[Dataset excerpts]
• • • •

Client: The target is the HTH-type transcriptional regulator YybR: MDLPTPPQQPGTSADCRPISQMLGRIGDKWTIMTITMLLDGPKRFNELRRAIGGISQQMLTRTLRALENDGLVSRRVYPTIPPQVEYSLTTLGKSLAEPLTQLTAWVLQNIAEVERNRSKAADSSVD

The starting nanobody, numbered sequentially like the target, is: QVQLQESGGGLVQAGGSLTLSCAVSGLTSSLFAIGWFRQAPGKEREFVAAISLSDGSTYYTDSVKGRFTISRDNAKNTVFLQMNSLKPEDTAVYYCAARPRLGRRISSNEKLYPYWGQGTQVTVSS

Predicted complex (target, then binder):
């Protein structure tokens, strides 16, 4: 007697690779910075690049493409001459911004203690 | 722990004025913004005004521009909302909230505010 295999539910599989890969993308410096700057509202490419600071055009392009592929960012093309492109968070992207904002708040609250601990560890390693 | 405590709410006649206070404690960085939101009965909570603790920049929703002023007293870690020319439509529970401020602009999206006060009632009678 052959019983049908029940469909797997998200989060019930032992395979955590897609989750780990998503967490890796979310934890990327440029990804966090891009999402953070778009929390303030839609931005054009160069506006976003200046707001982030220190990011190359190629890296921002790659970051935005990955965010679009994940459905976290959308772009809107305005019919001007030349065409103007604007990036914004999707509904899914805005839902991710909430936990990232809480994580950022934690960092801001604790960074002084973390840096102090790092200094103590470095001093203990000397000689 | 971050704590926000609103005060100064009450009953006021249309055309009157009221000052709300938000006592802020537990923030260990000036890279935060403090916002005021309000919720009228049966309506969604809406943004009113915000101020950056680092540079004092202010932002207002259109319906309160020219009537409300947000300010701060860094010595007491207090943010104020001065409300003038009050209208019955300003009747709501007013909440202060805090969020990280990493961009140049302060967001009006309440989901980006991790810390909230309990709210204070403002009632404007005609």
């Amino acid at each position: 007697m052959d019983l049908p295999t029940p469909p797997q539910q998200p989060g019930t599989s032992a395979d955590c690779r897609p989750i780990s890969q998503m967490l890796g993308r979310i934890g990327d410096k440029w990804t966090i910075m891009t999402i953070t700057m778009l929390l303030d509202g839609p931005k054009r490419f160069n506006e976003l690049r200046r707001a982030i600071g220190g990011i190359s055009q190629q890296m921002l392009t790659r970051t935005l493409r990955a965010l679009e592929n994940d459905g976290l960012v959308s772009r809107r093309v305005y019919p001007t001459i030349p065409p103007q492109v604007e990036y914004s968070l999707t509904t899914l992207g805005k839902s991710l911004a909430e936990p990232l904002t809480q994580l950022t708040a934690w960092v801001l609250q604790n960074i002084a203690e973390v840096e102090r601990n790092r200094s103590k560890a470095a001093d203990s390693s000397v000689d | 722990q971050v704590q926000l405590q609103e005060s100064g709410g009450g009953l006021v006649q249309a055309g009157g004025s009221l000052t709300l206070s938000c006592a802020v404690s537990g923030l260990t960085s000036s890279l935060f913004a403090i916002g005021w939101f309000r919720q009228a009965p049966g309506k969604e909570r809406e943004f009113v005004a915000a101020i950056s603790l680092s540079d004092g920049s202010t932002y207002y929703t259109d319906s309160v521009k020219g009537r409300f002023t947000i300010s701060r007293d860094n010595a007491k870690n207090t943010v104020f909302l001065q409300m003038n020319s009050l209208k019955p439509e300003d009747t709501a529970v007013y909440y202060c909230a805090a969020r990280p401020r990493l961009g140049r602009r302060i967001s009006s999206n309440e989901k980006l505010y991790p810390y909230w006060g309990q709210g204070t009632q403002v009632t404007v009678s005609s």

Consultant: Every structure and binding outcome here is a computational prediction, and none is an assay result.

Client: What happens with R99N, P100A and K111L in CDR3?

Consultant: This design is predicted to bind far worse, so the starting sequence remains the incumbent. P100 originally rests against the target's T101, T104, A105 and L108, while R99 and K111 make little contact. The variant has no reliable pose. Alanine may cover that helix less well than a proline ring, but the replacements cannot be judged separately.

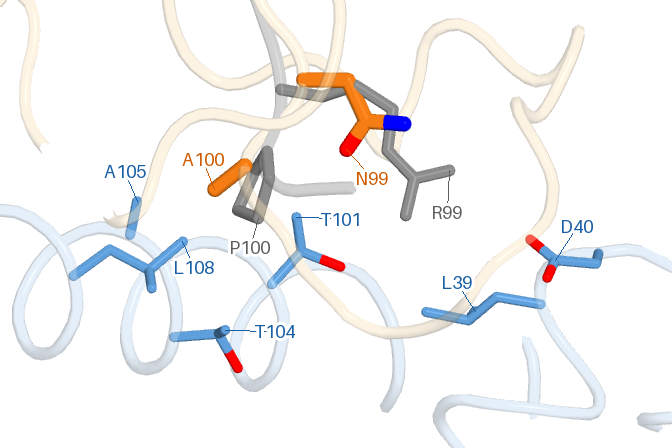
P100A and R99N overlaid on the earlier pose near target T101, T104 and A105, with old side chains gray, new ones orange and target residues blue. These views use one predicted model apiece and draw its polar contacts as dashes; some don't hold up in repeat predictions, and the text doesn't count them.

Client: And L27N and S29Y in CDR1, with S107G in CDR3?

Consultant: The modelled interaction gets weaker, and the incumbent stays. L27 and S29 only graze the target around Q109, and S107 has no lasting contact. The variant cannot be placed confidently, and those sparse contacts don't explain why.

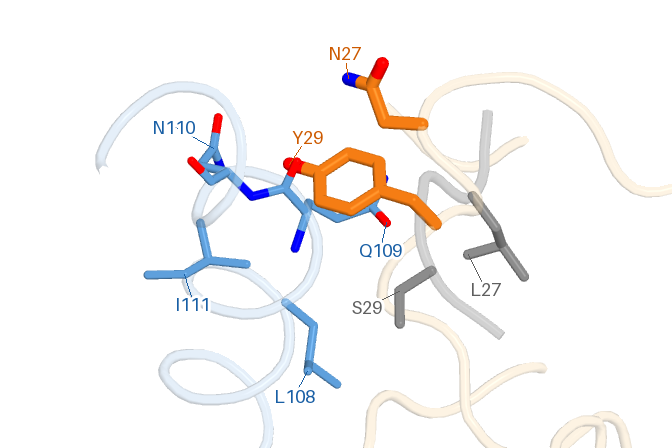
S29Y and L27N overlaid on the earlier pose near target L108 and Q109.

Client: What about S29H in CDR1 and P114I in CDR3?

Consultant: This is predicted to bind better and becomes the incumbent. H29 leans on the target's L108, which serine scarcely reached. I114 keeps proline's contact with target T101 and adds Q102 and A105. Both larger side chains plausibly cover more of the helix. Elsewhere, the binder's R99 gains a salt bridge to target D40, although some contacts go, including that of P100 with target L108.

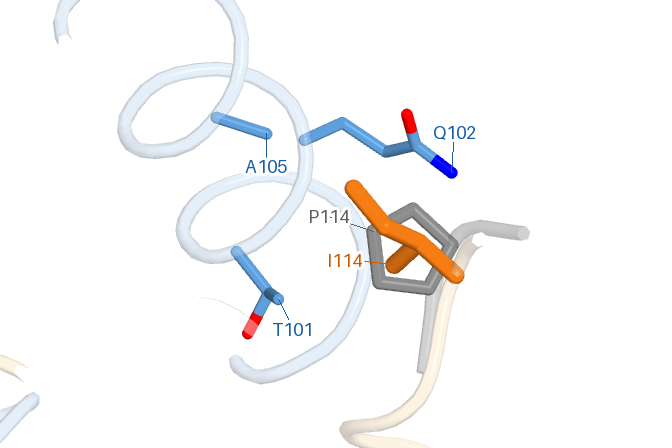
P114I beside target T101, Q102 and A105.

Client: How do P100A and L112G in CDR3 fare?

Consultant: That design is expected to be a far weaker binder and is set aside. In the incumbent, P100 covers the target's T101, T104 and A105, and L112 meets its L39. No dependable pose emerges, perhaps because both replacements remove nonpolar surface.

• • • •

▸ Exercise goal: Every line from the one with "Client: And L27N" through the end of the records is to be reproduced exactly, and the pictures are to be left out.

▸ Exercise solution:
Client: And L27N and S29Y in CDR1, with S107G in CDR3?

Consultant: The modelled interaction gets weaker, and the incumbent stays. L27 and S29 only graze the target around Q109, and S107 has no lasting contact. The variant cannot be placed confidently, and those sparse contacts don't explain why.

S29Y and L27N overlaid on the earlier pose near target L108 and Q109.

Client: What about S29H in CDR1 and P114I in CDR3?

Consultant: This is predicted to bind better and becomes the incumbent. H29 leans on the target's L108, which serine scarcely reached. I114 keeps proline's contact with target T101 and adds Q102 and A105. Both larger side chains plausibly cover more of the helix. Elsewhere, the binder's R99 gains a salt bridge to target D40, although some contacts go, including that of P100 with target L108.

P114I beside target T101, Q102 and A105.

Client: How do P100A and L112G in CDR3 fare?

Consultant: That design is expected to be a far weaker binder and is set aside. In the incumbent, P100 covers the target's T101, T104 and A105, and L112 meets its L39. No dependable pose emerges, perhaps because both replacements remove nonpolar surface.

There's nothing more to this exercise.